ÉPALE312-COMANDANTE FRANCISCO CABRERA PACO

                                  POR MARÍA EUGENIA ACERO COLOMINE •@ANDESENFRUNGEN                           ILUSTRACIÓN JUSTO BLANCO

Desde los tiempos de Bolívar y Martí, la relación entre Cuba y Venezuela siempre ha tenido la marca de evocar más un idilio que una hermandad. No solo ambas naciones han compartido ideales libertarios y de reivindicación humana y social para sus pueblos, sino que se han apoyado en la distancia para llevar a cabo sus aspiraciones.

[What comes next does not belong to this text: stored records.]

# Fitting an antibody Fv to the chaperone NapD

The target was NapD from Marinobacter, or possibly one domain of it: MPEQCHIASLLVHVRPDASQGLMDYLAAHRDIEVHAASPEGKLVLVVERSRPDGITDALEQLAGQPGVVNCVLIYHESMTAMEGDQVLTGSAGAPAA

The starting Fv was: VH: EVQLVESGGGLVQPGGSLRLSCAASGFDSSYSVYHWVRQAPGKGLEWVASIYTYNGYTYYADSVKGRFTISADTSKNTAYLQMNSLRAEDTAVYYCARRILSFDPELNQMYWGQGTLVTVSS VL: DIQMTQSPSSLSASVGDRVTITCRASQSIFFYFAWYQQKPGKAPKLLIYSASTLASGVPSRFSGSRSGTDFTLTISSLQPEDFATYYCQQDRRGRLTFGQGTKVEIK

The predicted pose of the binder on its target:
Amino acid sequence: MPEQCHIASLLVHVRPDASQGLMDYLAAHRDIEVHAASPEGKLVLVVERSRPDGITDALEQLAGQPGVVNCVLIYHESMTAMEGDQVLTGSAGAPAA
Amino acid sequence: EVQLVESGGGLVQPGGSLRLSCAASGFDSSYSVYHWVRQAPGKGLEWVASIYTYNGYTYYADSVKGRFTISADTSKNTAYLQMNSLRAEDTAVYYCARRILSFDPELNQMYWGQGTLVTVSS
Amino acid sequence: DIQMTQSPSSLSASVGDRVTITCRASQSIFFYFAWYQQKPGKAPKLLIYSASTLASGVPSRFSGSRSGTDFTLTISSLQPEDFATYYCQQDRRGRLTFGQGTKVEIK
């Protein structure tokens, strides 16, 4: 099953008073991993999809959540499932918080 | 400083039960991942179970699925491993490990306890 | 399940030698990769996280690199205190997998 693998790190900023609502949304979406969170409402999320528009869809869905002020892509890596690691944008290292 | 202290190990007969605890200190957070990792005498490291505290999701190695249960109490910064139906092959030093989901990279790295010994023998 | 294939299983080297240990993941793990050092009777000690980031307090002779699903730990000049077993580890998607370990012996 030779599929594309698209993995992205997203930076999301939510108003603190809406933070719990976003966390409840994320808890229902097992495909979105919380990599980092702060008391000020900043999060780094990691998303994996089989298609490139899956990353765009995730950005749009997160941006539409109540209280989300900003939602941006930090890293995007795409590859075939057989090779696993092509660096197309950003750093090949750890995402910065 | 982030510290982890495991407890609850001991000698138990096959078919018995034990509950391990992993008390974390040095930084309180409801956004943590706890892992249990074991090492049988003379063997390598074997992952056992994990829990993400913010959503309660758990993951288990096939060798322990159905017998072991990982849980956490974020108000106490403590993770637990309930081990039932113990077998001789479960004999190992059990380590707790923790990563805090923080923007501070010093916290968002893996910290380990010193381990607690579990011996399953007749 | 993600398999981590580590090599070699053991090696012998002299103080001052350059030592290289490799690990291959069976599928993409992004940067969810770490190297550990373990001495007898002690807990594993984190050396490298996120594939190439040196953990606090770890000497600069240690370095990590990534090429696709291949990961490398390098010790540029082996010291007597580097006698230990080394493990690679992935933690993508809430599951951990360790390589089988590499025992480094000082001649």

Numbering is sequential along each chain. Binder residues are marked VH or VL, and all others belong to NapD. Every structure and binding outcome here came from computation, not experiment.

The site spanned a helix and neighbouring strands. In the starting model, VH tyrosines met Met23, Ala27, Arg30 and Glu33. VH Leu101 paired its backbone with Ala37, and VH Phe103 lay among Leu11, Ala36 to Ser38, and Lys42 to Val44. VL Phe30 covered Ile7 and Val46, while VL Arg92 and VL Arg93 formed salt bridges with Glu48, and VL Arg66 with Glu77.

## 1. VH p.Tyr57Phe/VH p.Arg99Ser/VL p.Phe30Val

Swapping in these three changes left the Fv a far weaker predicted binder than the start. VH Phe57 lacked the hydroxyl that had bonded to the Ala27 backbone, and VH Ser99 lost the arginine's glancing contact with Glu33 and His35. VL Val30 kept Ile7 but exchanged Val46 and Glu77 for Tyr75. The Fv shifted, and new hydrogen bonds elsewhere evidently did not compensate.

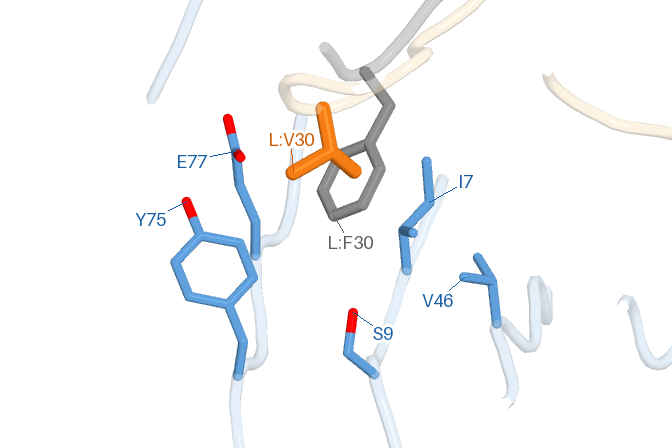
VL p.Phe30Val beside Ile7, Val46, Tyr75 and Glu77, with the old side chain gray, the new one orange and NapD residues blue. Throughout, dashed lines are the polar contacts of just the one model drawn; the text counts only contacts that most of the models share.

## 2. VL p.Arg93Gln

Teniendo este principio en cuenta, cuando Fidel Castro ganó la Revolución Cubana (o, mejor dicho, cuando le dio inicio), en gesto de agradecimiento decidió venirse a estas tierras como primera acción fuera de su país. Se trajo consigo a su comitiva más importante, y su primera visita oficial a Venezuela fue un evento de mucha trascendencia y cobertura mediática en la época, dado que la leyenda revolucionaria se hallaba entre nosotros. El primer avión llegó a Caracas y el aeropuerto de Maiquetía estaba ya repleto de gente. Por la gran multitud, la escalerilla para el avión en que venía el Comandante en Jefe tardó 45 minutos en atravesar la masa humana y situarse en el punto exacto donde se bajarían los visitantes cubanos. Se festejaba el primer aniversario del derrocamiento del dictador Marcos Pérez Jiménez y Fidel acudía, también, para agradecer personalmente al presidente Wolfgang Larrazábal y al pueblo bolivariano la oportuna ayuda en armas y pertrechos a los guerrilleros de la Sierra Maestra

Fidel y su gente fueron recibidos por todo lo alto. Se entrevistaron con Rómulo Betancourt y los chamos ñángaras venezolanos de la época tuvieron chance de ver de cerca a su rockstar favorito en El Silencio, el 23 de enero de 1959. Todo pintaba bonito e inspirador.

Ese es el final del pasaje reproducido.